While a few marginal players are as much as ten percentage points away from neutral saving break points or converting them, the main takeaway here is that no one is building a great career on the back of consistent clutch performances on break points. Among women with at least 250 tour-level matches in the last decade, only Barbora Strycova has won more than 3% more break points (serve and return combined) than expected. Maria Kirilenko is the only player more than 3% below expected.

This analysis doesn’t tell us anything very interesting about the intrinsic skills of our favorite players, but that doesn’t mean it’s without value. If we can count on almost all players posting average numbers over the long term, we can identify short-term extremes and predict that certain players will return to normal.

And that (finally) brings us to Venus Williams. Since 2006, Venus has played break points a little bit worse than average, saving 2% more break points than typical serve points (compared to +4% for most stars) and winning break points on return 3% less often than other return points.

But this year, Venus has saved break points 17% less often than typical service points, the lowest single-season number from someone who played more than 20 tour-level matches. That’s roughly once per match this year that Venus has failed to save a break point that–in an average year–she would’ve saved.

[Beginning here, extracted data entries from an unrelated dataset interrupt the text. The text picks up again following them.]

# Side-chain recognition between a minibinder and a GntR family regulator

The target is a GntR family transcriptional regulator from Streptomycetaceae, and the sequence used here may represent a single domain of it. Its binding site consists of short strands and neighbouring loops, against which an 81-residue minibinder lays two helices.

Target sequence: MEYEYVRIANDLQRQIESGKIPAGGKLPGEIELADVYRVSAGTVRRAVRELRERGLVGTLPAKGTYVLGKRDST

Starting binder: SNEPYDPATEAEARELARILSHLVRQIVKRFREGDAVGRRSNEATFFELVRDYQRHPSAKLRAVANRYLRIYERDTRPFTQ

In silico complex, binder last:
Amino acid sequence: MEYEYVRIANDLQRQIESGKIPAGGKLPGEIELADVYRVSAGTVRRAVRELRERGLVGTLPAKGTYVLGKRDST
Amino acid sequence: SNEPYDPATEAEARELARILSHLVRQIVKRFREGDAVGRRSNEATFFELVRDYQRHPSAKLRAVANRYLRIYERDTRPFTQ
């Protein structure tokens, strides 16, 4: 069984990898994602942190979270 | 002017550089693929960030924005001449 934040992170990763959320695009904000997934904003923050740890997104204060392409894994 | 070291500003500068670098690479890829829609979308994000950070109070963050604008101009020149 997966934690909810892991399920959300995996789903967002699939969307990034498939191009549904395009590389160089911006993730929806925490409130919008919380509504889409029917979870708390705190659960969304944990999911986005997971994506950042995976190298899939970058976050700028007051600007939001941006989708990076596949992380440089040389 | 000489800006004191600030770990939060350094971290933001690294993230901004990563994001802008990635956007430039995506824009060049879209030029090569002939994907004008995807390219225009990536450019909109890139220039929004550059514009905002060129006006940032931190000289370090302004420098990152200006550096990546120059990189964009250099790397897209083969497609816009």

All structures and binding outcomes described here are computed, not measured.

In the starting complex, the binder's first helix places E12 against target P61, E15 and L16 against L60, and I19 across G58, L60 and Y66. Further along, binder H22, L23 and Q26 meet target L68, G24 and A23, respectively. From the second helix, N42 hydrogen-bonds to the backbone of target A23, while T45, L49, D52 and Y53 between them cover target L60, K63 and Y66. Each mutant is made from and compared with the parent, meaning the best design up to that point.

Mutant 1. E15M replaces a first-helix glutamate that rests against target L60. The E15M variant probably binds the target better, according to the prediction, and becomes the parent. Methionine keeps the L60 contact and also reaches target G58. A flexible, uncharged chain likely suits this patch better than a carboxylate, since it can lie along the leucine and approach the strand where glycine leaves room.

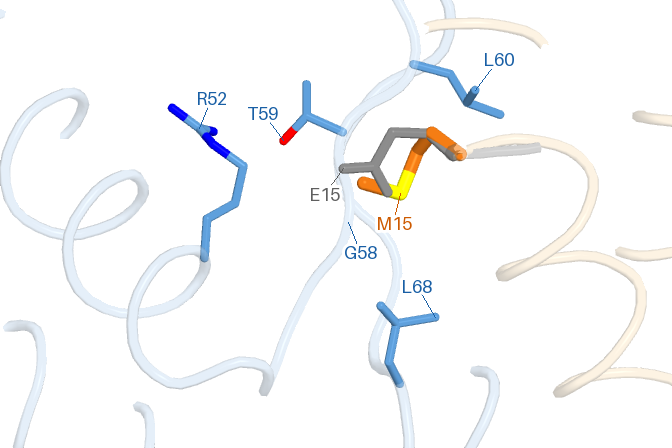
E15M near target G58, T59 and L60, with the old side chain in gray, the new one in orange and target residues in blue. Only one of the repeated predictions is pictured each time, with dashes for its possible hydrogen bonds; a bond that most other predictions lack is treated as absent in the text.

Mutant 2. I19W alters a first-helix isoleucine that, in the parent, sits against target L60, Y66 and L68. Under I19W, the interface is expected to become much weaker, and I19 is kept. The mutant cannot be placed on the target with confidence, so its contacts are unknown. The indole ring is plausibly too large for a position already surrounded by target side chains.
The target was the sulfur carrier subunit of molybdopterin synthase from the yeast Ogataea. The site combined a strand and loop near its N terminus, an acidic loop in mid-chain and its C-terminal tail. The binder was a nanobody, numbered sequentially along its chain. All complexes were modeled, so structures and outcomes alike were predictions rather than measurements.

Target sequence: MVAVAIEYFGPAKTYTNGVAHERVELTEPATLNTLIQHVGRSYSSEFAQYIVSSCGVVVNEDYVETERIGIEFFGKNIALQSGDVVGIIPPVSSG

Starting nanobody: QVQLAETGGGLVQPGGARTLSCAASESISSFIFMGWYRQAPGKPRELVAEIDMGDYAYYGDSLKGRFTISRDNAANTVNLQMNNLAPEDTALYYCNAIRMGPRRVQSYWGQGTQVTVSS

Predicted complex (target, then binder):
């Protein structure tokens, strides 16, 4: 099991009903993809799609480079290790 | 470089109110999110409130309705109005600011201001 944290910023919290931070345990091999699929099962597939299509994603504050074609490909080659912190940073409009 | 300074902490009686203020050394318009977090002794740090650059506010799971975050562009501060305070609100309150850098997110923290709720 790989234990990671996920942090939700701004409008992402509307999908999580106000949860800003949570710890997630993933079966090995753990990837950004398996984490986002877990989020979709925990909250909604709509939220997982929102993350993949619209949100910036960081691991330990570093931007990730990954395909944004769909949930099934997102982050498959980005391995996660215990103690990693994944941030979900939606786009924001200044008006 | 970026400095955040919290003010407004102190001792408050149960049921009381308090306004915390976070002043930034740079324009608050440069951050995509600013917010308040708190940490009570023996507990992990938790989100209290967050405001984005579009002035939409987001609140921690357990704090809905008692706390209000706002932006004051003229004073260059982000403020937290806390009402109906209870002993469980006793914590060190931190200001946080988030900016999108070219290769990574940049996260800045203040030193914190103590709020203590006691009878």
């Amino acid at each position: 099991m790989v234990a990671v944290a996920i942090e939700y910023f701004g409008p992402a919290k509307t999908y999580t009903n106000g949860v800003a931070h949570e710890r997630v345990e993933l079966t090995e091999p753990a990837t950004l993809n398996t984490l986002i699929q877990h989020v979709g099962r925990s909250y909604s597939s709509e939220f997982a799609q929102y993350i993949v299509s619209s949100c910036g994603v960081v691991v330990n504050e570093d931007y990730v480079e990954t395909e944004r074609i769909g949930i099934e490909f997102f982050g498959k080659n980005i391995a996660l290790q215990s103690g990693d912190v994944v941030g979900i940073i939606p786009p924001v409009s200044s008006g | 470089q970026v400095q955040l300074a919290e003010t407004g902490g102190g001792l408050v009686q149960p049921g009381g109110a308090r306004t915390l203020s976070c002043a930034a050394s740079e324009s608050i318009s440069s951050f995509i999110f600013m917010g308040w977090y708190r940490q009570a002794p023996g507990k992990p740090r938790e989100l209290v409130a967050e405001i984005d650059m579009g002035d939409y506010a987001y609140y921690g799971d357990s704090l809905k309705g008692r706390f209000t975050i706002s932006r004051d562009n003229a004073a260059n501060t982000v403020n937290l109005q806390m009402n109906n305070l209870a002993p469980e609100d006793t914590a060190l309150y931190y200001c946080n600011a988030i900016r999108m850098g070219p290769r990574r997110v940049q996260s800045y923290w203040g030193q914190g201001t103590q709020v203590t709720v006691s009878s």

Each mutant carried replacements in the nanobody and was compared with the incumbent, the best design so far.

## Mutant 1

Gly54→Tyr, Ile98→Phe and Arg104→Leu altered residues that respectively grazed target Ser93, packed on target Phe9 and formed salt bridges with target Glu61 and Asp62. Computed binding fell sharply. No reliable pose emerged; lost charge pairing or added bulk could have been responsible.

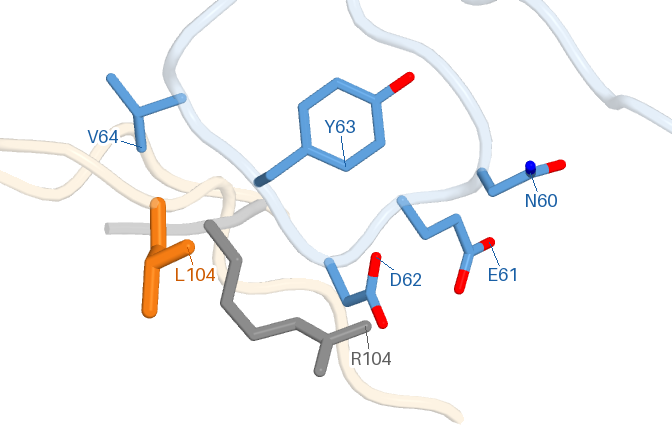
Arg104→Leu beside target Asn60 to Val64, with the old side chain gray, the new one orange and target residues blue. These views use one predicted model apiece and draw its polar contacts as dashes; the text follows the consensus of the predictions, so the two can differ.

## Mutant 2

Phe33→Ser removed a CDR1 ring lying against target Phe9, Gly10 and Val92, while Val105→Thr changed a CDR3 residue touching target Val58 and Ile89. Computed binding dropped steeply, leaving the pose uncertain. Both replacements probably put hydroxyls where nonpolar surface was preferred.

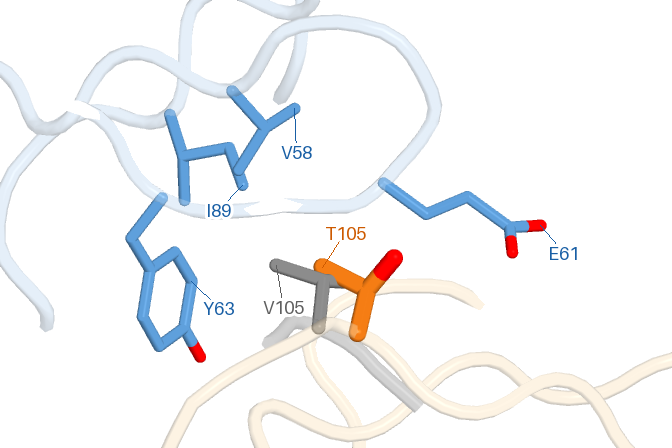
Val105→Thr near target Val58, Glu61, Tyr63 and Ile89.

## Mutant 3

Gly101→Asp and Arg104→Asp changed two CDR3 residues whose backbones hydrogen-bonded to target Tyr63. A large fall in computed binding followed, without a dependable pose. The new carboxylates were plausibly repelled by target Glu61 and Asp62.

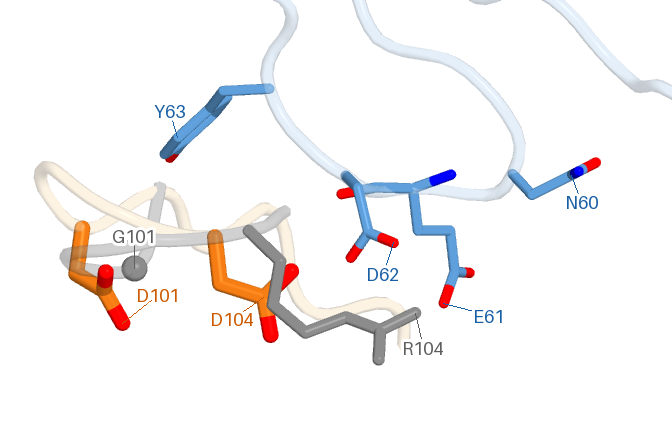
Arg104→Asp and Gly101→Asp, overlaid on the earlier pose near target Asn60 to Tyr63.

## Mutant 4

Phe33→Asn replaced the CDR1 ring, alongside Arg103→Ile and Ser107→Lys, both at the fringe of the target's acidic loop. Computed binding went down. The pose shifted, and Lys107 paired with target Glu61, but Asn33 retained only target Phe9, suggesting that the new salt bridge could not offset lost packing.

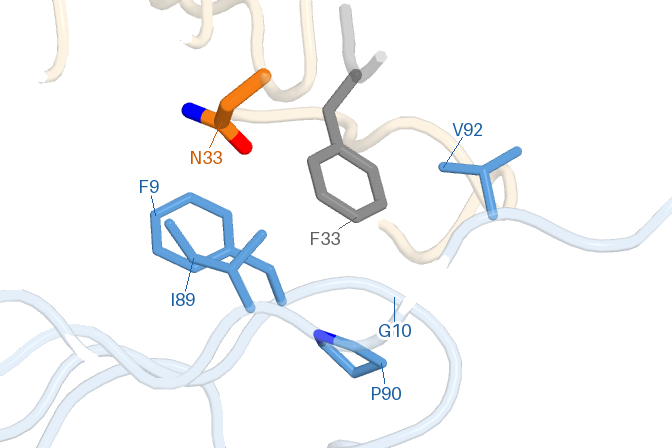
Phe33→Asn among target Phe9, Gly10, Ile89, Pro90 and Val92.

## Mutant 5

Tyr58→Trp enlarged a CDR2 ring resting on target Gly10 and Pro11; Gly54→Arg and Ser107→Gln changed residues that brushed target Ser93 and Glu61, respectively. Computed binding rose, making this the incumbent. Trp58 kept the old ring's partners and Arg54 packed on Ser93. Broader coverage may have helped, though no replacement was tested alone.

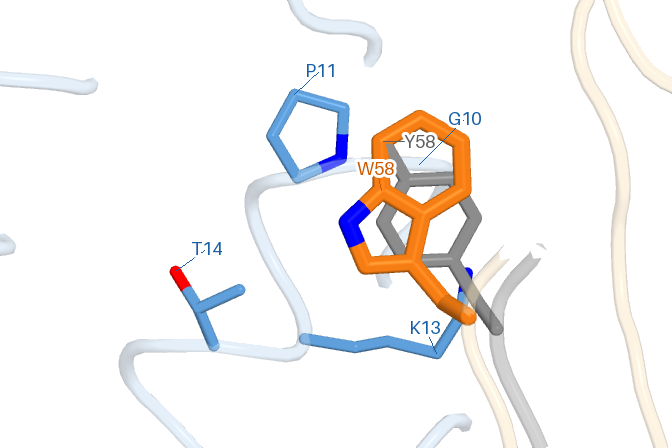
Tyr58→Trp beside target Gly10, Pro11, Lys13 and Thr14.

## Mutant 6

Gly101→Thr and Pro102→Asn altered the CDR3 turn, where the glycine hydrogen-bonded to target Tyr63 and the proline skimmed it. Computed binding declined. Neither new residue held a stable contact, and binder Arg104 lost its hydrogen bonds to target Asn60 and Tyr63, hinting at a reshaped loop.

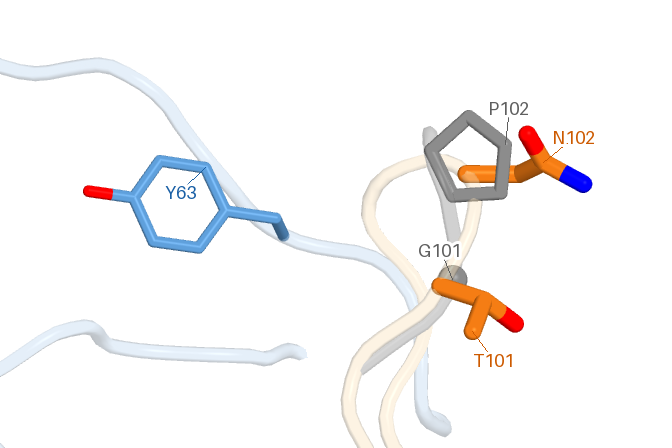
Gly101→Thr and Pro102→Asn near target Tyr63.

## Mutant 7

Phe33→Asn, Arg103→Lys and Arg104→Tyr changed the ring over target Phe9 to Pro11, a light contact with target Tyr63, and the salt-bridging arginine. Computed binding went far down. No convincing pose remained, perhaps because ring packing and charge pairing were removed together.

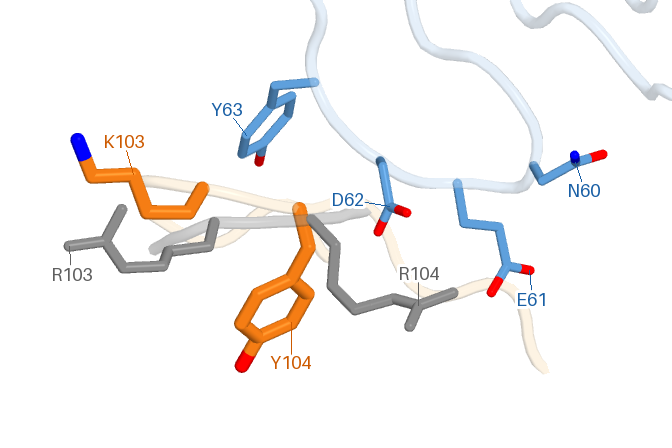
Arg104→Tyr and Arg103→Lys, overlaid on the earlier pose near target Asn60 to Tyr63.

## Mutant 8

There’s no guarantee that saving those additional break points would’ve changed many of Venus’s results this year, but given the usual strength of her service game, holding serve even a little bit more would make a difference.

This type of analysis can’t say whether a rough patch like Venus’s is due to bad luck, mental lapses, or something else entirely, but it does suggest very strongly than she will bounce back. In fact, she already has. In her successful US Open run, she’s won about 66% of service points while saving 63% of break points. That’s not nearly as good as Serena’s performance this year, but it’s much closer to her own career average.

Like so many tennis stats that fluctuate from match to match or year to year, this is another one that evens out in the end. A particularly good or bad number probably isn’t a sign of a long-term trend. Instead, it’s a signal that the short-term streak is unlikely to last.